Educators who use Twitter know it’s one of the most powerful web tools available for use inside the classroom and out. The Chronicle of Higher Ed’s Wired Campus (04-06-2009) refers to it as a “global faculty lounge” where you can “pick up some great higher-education gossip, track down colleagues to collaborate with, or get advice on how to improve your teaching or research.”

College Humor posts a parody of what “Real Life Twitter” would sound like if we talked the way we tweeted.  But, listen to what Evan Williams, one of the co-founders of Twitter, tells us about the evolution of  Twitter.   Evan Williams on Listening to Twitter Users

Now, why do I recommend you get on Twitter?  You already have more than enough email to read and probably Facebook to check every so often to keep up with your friends and family.  The answer is that Twitter is your key to international collaboration, your entrance to that global faculty lounge where educators, professionals from all around the world meet to discuss issues, share up-to-date research, and inspire each other to look at things a little differently.   By developing a global personal learning network (PLN), you have the opportunity to collaborate with people all over the world who will encourage you to experiment with new ideas, develop new strategies, and create new expectations.  @djainslie (Dodie Anslie), a teacher mentor and technology integration trainer out of New York put this video together to show why she and 102 others believe a global PLN is important to have as educators.   PLN Research 2010: Why Have One?

How do you get started?   Take a look at  How to Use Twitter and get yourself a Twitter account.

How do you go about building a personal learning network?  Start out by following people on Twitter whom you respect and whose writing and thoughts you appreciate.  If you enjoy reading their blog, usually they’ll post their Twitter name or Twitter account on them.  If you can’t find their Twitter names, do a search on Twitter.  Find them, look and see who they follow, and follow along.  Look at their profiles and blogs and decide if their ideas seem interesting to you.  You can always “unfollow” people later if you change your mind.

Another way to develop your PLN is to search for groups on Twitter to connect with who share your profession or your interests.  Twibes is one useful site for that.  Twitter Groups is another.
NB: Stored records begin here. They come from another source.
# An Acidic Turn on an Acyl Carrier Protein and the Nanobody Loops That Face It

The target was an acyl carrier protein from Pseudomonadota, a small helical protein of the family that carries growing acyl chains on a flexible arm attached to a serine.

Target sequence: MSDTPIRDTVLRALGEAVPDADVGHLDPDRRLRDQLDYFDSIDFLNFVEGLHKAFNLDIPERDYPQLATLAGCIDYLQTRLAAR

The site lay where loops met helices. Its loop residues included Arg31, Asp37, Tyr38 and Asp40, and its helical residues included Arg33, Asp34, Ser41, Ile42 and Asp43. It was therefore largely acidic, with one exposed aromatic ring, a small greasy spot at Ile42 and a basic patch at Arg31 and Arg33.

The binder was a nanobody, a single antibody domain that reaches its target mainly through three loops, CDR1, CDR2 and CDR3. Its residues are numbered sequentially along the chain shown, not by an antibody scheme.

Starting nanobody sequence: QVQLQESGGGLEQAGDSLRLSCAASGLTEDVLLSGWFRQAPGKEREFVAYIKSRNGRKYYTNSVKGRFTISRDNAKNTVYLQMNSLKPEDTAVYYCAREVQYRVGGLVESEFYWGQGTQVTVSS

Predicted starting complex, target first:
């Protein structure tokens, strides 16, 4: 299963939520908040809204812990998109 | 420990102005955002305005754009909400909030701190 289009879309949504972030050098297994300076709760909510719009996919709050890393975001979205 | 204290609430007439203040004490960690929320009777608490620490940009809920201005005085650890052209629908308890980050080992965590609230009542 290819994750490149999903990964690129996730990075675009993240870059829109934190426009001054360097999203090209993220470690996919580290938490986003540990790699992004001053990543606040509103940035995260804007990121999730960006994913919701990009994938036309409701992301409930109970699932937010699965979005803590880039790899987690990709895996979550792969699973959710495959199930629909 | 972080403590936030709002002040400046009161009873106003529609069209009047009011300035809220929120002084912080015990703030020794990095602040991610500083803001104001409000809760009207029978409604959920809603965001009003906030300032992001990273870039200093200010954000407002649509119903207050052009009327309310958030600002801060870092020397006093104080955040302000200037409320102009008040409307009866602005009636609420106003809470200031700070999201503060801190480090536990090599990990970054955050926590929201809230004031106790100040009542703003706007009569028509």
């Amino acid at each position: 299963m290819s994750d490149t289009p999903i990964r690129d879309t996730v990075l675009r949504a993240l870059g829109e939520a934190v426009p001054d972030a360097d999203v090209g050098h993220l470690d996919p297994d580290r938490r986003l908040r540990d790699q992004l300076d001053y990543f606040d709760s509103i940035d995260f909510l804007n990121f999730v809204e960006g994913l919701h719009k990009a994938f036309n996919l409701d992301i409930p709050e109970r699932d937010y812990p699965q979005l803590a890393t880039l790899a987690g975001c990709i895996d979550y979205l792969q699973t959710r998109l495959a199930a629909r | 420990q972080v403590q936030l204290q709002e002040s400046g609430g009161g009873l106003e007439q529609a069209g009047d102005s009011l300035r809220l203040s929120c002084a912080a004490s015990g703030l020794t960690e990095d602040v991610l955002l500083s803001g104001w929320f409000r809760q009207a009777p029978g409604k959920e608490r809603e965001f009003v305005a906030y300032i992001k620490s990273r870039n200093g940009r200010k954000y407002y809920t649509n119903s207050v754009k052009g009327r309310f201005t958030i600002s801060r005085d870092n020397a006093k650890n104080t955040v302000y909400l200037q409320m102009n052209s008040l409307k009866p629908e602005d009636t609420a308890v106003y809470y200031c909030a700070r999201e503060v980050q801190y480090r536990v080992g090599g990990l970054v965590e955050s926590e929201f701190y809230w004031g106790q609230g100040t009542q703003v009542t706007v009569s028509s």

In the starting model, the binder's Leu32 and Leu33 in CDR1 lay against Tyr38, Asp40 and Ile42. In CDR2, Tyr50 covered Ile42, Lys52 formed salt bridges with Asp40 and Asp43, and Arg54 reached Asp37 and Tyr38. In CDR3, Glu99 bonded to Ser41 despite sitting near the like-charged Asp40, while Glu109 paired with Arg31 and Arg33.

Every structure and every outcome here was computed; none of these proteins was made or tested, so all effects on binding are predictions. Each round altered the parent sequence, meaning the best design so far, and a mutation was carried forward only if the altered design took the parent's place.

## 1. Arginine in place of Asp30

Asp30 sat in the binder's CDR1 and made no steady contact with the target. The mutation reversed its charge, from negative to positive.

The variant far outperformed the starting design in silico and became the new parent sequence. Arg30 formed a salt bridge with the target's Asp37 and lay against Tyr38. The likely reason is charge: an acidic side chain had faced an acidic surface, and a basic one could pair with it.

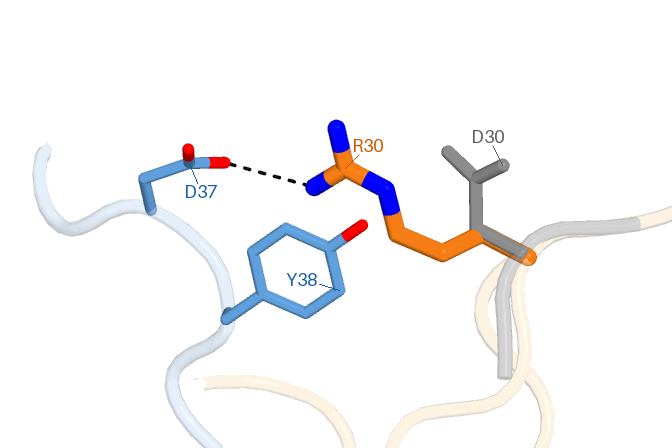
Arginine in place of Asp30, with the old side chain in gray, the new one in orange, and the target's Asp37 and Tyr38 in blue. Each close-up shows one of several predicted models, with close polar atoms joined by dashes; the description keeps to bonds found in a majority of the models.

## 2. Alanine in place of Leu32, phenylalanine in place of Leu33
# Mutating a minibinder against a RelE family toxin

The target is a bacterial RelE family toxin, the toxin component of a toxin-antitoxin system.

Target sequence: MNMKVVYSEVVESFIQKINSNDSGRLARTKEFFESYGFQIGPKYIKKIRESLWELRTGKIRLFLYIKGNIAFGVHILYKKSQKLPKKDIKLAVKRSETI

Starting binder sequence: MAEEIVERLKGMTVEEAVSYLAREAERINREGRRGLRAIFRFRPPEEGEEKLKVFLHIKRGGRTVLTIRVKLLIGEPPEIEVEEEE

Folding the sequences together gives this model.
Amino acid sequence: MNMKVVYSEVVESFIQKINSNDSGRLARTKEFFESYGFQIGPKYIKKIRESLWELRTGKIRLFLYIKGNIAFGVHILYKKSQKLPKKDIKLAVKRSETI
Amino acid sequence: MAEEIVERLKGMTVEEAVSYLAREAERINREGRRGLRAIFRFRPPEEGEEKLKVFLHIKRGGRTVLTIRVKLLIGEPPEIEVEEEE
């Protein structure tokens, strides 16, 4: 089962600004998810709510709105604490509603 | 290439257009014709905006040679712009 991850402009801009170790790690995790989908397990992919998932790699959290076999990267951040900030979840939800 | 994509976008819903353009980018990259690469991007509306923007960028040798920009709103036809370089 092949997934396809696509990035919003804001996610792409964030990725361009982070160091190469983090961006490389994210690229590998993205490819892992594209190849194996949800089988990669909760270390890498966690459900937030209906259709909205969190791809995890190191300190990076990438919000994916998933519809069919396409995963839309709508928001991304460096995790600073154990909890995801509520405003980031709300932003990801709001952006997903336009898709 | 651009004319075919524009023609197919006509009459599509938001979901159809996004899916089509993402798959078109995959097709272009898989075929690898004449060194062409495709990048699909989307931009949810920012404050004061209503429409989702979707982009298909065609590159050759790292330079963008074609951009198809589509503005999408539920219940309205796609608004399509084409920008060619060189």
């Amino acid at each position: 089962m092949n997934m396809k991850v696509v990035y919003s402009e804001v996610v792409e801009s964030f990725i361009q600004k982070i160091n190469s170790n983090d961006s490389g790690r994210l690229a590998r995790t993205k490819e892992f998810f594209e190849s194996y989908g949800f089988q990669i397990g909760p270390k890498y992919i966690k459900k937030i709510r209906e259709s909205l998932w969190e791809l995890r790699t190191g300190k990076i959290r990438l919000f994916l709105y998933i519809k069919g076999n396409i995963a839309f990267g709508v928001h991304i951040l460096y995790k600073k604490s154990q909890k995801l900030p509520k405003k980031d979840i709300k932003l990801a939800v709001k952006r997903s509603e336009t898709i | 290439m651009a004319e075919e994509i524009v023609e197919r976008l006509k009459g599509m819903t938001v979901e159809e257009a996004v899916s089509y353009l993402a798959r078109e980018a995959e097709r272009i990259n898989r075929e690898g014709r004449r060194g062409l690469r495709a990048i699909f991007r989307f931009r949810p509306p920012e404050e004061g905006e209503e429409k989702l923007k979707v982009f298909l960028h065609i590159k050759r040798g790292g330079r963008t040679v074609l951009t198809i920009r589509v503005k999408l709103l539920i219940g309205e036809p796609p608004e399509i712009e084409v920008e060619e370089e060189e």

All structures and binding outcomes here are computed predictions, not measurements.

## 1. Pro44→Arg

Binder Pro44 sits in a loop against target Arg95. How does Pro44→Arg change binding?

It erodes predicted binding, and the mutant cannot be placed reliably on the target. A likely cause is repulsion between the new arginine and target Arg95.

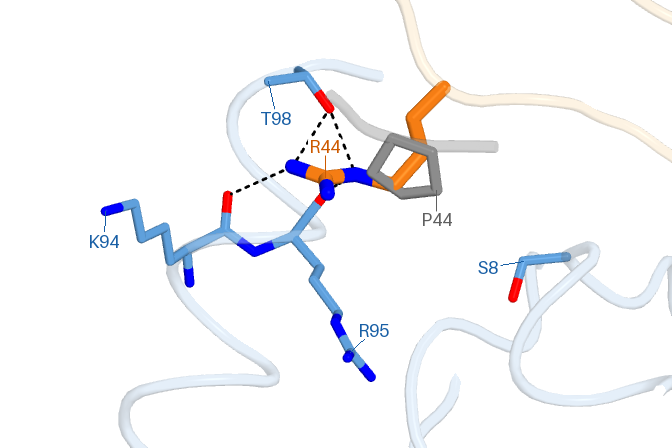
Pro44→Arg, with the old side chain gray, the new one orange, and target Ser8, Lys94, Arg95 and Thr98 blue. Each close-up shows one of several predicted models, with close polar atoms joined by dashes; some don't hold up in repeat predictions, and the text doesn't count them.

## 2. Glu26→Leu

Once you have found a person or two to follow, your next step is to jump in.   At first, you may just want to observe how and what people are tweeting.  Then, retweet (RT) good information that you’re getting so that your followers will have access to what you’ve learned on Twitter. Next, add your thoughts to the conversation.  Respond to what others are saying.   Ask a question.  Create a poll (Poll Daddy) and ask people to answer a few questions.  Post the results. Then, add a link to a blog, online journal or newspaper article that you’ve found interesting, write a brief comment,  and there you are!  You’ve tweeted!   Getting started on Twitter reminds me of what is like to join into a conversation of people speaking my second language.  Before I jump into the conversation, I listen and get comfortable.  I need to know that if I make a mistake, I won’t be shut out.  Remember, one nice thing Twitter has that live conversations doesn’t – a delete button.  If you make a mistake, hit delete.  But know that nobody will shut you out if they know your motives are good.  On the contrary, they’ll expect and look forward to your participation, and they’ll encourage you to continue by recommending to their other followers that they follow you as well.  PLNs, like teams, are only as strong as are their individual participating members.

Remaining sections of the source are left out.